=== Begin Enclosure ===
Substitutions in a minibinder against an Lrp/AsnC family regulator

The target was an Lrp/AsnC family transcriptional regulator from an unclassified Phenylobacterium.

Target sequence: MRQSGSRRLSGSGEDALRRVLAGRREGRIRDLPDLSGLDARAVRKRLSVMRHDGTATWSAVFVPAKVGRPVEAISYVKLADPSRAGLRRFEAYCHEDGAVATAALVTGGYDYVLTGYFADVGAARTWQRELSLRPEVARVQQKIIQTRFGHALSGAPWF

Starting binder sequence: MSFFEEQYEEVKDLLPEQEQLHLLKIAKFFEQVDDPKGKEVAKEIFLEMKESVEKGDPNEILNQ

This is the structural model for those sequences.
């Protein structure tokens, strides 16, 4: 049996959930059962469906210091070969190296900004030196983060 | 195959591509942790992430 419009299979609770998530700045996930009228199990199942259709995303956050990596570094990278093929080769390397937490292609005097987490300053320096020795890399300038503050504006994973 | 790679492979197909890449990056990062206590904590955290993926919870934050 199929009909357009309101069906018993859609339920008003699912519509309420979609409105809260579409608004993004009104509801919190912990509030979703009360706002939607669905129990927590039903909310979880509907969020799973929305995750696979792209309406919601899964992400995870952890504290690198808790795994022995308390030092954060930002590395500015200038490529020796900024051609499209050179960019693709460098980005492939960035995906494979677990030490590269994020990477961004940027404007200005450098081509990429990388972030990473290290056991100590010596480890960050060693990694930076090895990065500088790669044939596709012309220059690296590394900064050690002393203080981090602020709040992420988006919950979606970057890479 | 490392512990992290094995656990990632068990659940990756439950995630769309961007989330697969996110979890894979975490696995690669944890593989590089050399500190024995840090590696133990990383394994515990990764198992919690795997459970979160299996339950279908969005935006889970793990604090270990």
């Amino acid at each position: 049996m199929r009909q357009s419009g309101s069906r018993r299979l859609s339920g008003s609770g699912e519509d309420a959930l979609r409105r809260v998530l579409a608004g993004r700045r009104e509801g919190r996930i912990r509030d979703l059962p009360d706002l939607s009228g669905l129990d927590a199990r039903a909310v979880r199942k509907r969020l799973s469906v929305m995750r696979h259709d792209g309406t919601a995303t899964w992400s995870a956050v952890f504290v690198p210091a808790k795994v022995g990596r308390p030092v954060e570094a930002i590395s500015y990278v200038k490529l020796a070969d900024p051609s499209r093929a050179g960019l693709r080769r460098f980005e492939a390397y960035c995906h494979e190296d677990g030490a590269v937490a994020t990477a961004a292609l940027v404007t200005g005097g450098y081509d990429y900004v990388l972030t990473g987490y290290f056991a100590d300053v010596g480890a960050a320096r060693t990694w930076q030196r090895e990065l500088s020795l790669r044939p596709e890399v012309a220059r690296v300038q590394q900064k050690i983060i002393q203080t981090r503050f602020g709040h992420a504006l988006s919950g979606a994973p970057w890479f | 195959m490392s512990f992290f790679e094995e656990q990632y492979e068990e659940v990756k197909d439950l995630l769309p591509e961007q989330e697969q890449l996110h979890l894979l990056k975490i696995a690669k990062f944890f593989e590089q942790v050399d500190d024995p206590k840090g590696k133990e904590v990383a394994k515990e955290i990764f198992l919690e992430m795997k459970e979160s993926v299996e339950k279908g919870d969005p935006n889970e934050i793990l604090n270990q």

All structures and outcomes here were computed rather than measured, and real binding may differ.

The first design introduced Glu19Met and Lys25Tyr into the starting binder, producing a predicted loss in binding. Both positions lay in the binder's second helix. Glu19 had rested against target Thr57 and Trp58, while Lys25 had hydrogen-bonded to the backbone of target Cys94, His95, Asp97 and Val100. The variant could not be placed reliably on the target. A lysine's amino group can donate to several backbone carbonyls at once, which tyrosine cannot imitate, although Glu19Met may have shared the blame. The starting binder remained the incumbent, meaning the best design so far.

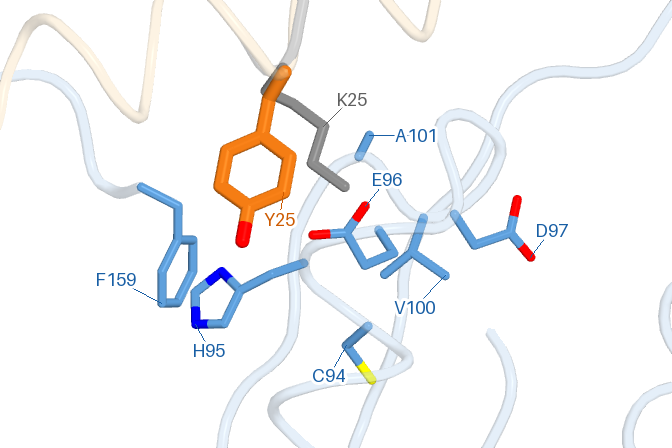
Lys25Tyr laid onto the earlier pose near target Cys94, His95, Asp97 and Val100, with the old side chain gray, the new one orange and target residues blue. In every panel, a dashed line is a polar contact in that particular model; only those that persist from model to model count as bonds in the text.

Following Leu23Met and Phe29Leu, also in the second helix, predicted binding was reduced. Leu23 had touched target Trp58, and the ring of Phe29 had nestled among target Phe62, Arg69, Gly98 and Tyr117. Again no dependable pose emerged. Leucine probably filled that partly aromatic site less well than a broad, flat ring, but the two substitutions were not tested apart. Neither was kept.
=== End Enclosure ===
Task: Reproduce each line from the records that contains the word "helix".

Solution for this exercise:
The first design introduced Glu19Met and Lys25Tyr into the starting binder, producing a predicted loss in binding. Both positions lay in the binder's second helix. Glu19 had rested against target Thr57 and Trp58, while Lys25 had hydrogen-bonded to the backbone of target Cys94, His95, Asp97 and Val100. The variant could not be placed reliably on the target. A lysine's amino group can donate to several backbone carbonyls at once, which tyrosine cannot imitate, although Glu19Met may have shared the blame. The starting binder remained the incumbent, meaning the best design so far.
Following Leu23Met and Phe29Leu, also in the second helix, predicted binding was reduced. Leu23 had touched target Trp58, and the ring of Phe29 had nestled among target Phe62, Arg69, Gly98 and Tyr117. Again no dependable pose emerged. Leucine probably filled that partly aromatic site less well than a broad, flat ring, but the two substitutions were not tested apart. Neither was kept.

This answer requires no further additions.